Department of Epidemiology, Johns Hopkins Bloomberg School of Public Health, Baltimore, MD, USA.
BMC Nephrol. 2020 Jan 31;21(1):39. doi: 10.1186/s12882-020-1706-2.
The use of peritoneal dialysis (PD) has increased substantially in the United States (US) in the past decade. This was likely spurred in large part by the implementation of the expanded prospective payment system for the Medicare End Stage Renal Disease (ESRD) program in 2011. Over the same period, there has also been growing interest in urgent start PD, which is commonly defined as initiation of PD within 14 days of catheter insertion. Ye and colleagues recently reported their experience with urgent start PD in 2059 Chinese ESRD patients over a 9-year period. Rates of complications, including peri-catheter leaks and peritonitis, were very low despite initiation of PD immediately after open catheter placement via open laparotomy in nearly all patients. Long term technique survival was good, with only 75 patients developing catheter failure. This study provides further evidence to suggest that urgent start PD is feasible and effective, although the generalizability of these results to Western populations is unclear. Recent proposed changes to the payment models in the Medicare ESRD program, designed to incentivize use of kidney transplantation and home dialysis, are likely to further propel growth of PD and urgent start PD in the US. Further studies are needed to optimize use of urgent PD and patient outcomes.

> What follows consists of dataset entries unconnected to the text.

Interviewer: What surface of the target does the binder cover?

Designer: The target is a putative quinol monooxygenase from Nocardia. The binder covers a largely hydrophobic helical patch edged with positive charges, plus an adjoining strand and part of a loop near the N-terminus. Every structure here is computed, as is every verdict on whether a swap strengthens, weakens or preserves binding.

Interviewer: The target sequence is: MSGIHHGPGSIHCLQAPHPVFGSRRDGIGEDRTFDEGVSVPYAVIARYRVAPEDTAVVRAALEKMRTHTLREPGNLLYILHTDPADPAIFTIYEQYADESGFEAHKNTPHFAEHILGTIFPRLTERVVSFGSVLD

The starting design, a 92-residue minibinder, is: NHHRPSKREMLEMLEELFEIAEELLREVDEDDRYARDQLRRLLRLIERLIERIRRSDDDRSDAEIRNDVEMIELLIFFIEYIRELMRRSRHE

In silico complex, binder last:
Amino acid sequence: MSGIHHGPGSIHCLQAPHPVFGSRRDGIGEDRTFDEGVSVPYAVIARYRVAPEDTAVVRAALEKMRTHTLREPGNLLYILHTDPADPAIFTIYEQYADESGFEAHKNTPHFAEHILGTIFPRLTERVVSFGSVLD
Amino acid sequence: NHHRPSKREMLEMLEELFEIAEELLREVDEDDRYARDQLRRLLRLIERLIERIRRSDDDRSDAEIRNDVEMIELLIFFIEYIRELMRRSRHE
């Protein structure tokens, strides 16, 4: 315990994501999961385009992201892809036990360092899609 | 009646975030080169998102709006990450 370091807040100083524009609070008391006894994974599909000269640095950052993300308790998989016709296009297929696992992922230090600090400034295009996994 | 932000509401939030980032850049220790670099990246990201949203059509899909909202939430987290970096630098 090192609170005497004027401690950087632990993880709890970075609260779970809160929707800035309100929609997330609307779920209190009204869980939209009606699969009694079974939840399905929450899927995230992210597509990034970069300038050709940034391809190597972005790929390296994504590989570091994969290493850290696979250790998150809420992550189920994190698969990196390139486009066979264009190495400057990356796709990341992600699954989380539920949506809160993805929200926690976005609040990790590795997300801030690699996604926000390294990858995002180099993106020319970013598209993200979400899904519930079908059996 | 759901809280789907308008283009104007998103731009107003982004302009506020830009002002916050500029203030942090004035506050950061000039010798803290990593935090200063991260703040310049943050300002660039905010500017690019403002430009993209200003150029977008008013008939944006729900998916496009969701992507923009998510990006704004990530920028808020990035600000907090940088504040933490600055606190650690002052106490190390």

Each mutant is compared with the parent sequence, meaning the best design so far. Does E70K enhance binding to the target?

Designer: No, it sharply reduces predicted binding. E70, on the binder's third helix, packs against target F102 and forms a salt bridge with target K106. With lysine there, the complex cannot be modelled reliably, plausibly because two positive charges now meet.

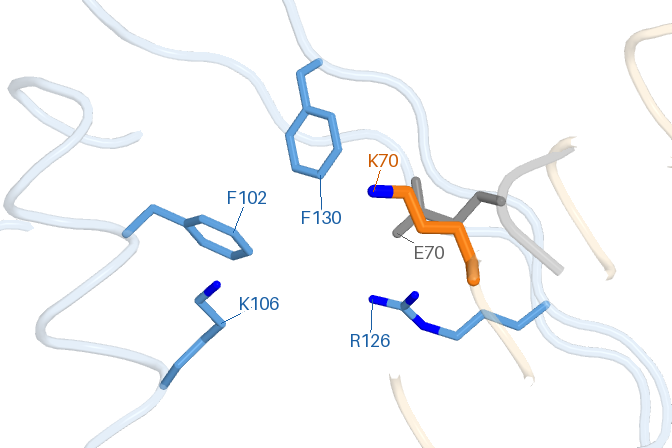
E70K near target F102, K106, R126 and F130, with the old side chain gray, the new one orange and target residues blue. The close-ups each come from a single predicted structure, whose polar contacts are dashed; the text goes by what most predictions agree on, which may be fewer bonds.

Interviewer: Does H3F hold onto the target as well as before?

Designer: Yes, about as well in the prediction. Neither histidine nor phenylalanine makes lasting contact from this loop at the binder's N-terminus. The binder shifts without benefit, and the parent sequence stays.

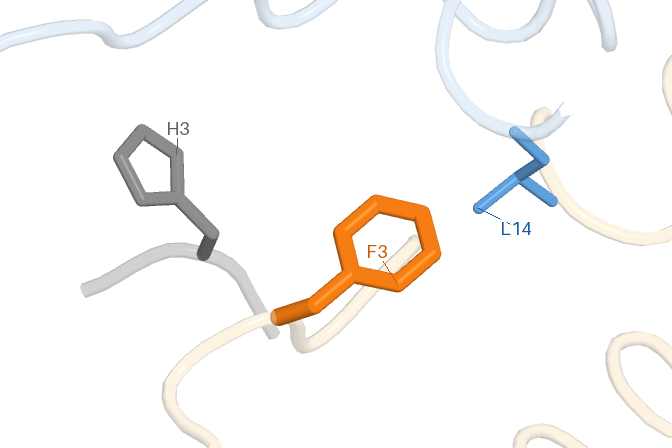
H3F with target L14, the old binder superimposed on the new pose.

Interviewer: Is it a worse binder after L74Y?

在过去十年中,美国(US)腹膜透析(PD)的使用量大幅增加。这在很大程度上可能是由于 2011 年医疗保险终末期肾病(ESRD)计划扩大前瞻性支付系统的实施。在此期间,人们对紧急开始 PD 的兴趣也越来越大,通常将其定义为在导管插入后 14 天内开始 PD。Ye 及其同事最近报告了他们在 9 年期间对 2059 名中国 ESRD 患者进行紧急开始 PD 的经验。尽管几乎所有患者在剖腹手术后立即通过开放式手术放置导管,但包括导管周围渗漏和腹膜炎在内的并发症发生率非常低。长期技术生存率良好,只有 75 名患者发生导管失败。这项研究进一步证明了紧急开始 PD 是可行和有效的,尽管这些结果对西方人群的普遍性尚不清楚。最近对 Medicare ESRD 计划支付模式的修改建议旨在鼓励使用肾移植和家庭透析,这可能会进一步推动美国 PD 和紧急开始 PD 的增长。需要进一步研究以优化紧急 PD 的使用和患者的治疗效果。